▸ TASK DETAILS: Work through the data below and give the number of lines holding the word "cation", without any other text.

▸ Records from a data source:
···
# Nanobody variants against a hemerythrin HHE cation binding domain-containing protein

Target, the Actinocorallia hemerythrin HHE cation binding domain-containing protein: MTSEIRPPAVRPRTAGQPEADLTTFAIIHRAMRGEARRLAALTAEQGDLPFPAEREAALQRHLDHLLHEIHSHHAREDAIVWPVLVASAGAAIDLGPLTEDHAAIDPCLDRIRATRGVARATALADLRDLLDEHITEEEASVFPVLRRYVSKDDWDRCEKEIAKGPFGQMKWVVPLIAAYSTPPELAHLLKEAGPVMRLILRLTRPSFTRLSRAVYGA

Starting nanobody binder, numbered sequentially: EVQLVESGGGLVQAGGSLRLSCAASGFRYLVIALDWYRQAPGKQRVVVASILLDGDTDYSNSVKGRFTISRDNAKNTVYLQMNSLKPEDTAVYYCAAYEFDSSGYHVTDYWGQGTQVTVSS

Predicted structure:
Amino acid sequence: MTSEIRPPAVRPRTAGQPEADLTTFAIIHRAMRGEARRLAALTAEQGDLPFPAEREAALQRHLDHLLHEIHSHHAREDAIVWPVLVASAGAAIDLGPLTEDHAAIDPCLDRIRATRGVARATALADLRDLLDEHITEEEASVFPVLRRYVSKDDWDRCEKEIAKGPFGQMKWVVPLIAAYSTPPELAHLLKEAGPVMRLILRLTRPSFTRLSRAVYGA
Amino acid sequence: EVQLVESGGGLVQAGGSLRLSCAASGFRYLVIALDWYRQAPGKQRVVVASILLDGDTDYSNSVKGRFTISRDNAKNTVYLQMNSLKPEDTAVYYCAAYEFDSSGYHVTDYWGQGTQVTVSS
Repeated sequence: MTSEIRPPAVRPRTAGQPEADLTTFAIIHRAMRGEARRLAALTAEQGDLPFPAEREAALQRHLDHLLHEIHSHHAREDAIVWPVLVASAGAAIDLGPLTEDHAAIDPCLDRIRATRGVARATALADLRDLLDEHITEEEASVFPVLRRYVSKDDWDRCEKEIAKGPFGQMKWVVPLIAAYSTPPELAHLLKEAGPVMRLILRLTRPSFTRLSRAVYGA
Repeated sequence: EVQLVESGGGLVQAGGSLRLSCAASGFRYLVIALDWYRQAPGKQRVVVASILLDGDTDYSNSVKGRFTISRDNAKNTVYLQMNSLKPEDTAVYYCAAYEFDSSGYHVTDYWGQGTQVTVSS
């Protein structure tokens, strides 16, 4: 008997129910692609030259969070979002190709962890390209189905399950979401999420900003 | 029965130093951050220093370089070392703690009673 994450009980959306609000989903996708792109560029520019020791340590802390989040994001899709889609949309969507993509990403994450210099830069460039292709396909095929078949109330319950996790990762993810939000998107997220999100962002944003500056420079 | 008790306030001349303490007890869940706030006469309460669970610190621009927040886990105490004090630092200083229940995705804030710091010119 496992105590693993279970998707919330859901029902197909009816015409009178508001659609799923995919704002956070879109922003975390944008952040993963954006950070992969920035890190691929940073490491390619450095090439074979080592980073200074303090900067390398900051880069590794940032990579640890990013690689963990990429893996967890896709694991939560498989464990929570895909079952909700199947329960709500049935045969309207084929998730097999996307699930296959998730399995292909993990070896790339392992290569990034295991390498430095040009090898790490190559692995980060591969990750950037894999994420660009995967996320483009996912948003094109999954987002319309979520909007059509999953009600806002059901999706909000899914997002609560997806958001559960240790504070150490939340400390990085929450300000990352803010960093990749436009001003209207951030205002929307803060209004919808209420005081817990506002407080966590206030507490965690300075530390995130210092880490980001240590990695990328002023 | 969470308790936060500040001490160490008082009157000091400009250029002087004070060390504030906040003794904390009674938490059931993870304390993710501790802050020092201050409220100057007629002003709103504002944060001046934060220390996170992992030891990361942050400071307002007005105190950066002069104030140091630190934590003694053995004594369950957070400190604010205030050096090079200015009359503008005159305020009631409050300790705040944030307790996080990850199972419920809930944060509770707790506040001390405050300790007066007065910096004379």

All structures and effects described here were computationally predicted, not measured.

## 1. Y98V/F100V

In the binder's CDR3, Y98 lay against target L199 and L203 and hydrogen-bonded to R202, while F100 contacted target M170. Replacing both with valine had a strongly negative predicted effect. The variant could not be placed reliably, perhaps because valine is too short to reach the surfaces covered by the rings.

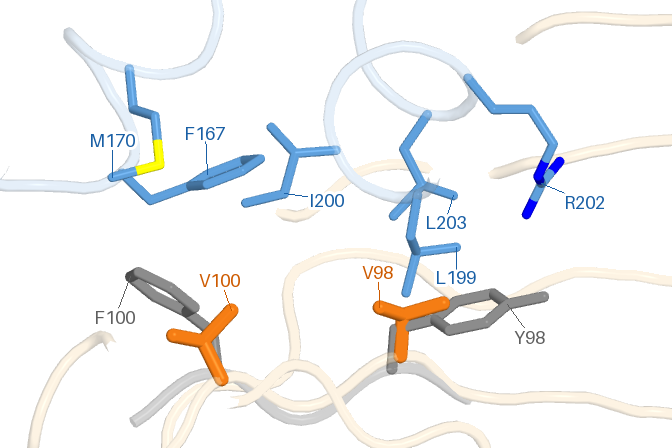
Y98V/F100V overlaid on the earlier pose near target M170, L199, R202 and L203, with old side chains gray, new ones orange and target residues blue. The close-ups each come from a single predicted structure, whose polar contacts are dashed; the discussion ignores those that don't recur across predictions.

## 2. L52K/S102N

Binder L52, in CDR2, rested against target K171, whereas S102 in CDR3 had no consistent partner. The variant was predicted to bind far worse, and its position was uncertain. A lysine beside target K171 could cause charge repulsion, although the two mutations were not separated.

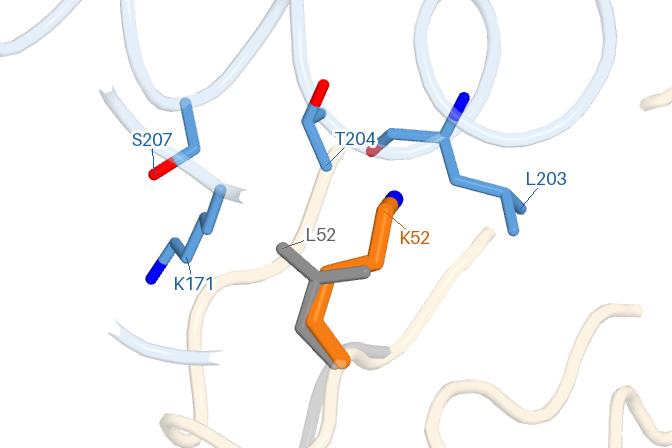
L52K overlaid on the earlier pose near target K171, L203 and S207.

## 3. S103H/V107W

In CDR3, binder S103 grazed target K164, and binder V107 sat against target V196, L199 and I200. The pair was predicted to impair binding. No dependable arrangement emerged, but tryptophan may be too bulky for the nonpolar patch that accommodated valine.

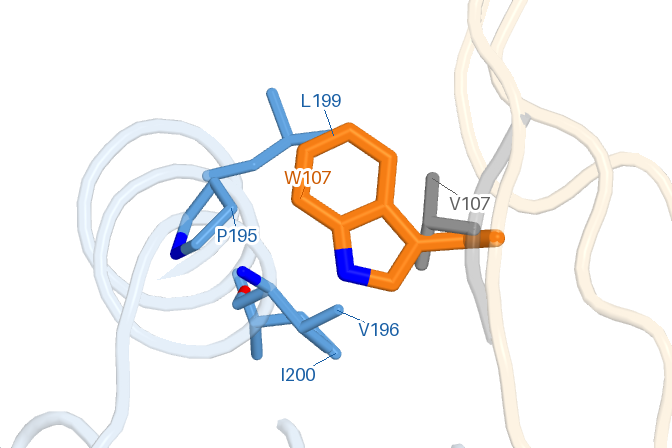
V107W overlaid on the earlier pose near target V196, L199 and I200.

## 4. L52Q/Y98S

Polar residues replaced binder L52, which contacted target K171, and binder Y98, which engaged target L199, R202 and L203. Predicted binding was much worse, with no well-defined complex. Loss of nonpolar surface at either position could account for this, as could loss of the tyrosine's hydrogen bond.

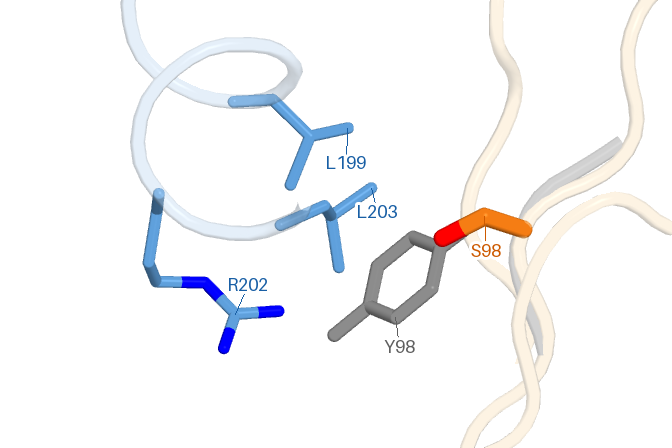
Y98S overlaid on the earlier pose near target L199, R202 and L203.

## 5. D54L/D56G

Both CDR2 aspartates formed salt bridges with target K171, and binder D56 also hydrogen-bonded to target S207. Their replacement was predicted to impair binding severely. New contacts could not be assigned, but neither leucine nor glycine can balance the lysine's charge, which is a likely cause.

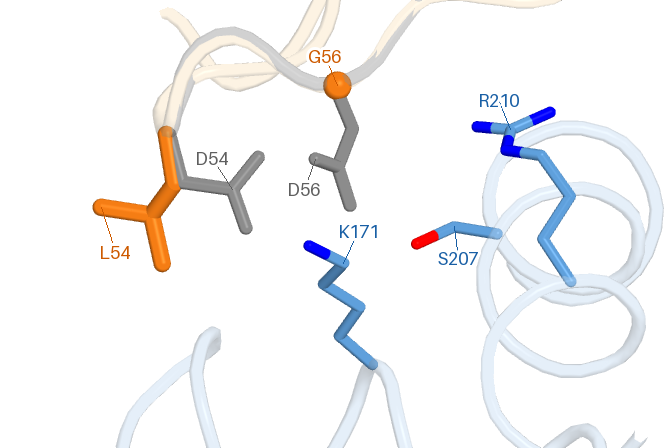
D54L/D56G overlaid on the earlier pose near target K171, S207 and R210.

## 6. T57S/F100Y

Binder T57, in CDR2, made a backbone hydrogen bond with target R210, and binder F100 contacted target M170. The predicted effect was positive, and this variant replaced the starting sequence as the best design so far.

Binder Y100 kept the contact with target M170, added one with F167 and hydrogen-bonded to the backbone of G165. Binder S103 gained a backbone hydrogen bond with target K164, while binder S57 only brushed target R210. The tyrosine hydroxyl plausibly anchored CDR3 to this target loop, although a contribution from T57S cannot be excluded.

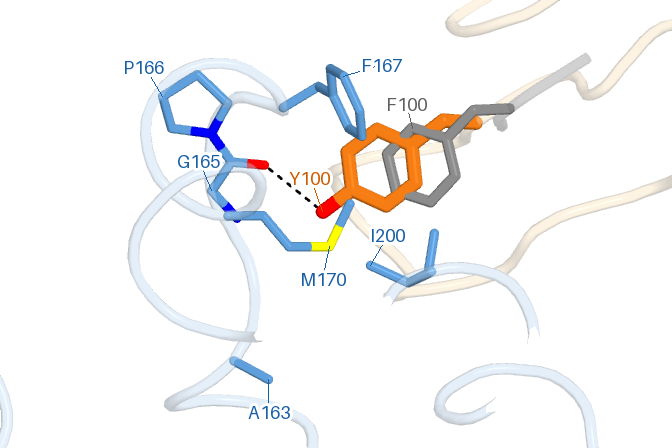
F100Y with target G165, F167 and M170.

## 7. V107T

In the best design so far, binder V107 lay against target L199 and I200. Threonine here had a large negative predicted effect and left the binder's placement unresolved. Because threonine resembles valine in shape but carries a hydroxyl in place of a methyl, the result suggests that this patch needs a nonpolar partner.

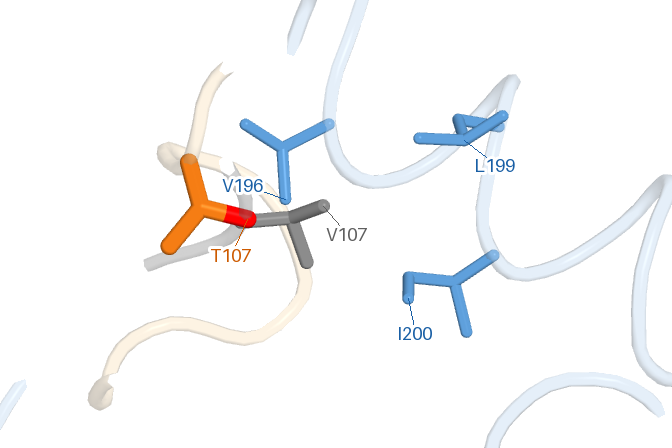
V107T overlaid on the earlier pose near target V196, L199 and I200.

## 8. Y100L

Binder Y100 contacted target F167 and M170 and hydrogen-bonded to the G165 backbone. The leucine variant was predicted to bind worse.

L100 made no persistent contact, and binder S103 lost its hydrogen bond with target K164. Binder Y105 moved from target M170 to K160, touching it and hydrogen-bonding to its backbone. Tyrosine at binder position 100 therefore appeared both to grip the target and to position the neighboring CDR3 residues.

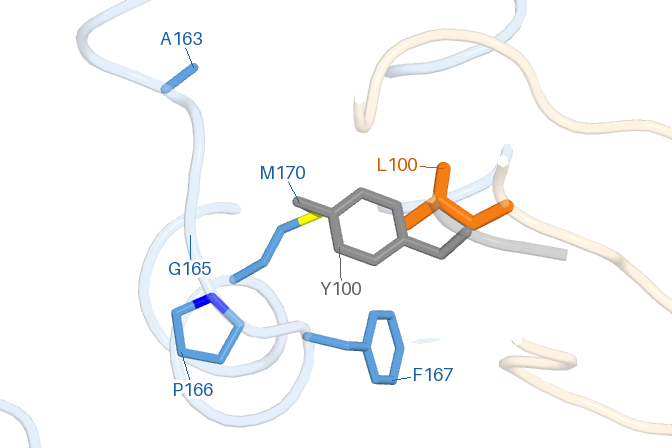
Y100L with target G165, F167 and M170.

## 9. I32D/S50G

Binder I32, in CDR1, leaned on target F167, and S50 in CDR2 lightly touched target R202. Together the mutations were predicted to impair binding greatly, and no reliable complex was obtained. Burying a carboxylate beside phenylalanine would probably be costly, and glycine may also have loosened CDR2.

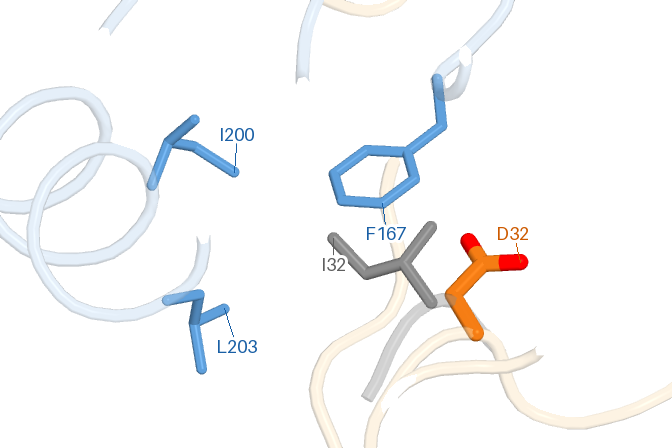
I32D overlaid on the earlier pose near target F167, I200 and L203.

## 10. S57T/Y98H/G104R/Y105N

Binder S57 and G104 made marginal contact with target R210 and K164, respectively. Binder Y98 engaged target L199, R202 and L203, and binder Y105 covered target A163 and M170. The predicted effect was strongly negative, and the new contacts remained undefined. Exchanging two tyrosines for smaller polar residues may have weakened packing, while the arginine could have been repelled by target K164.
···
▸ OUTPUT FOR THIS EXERCISE: 2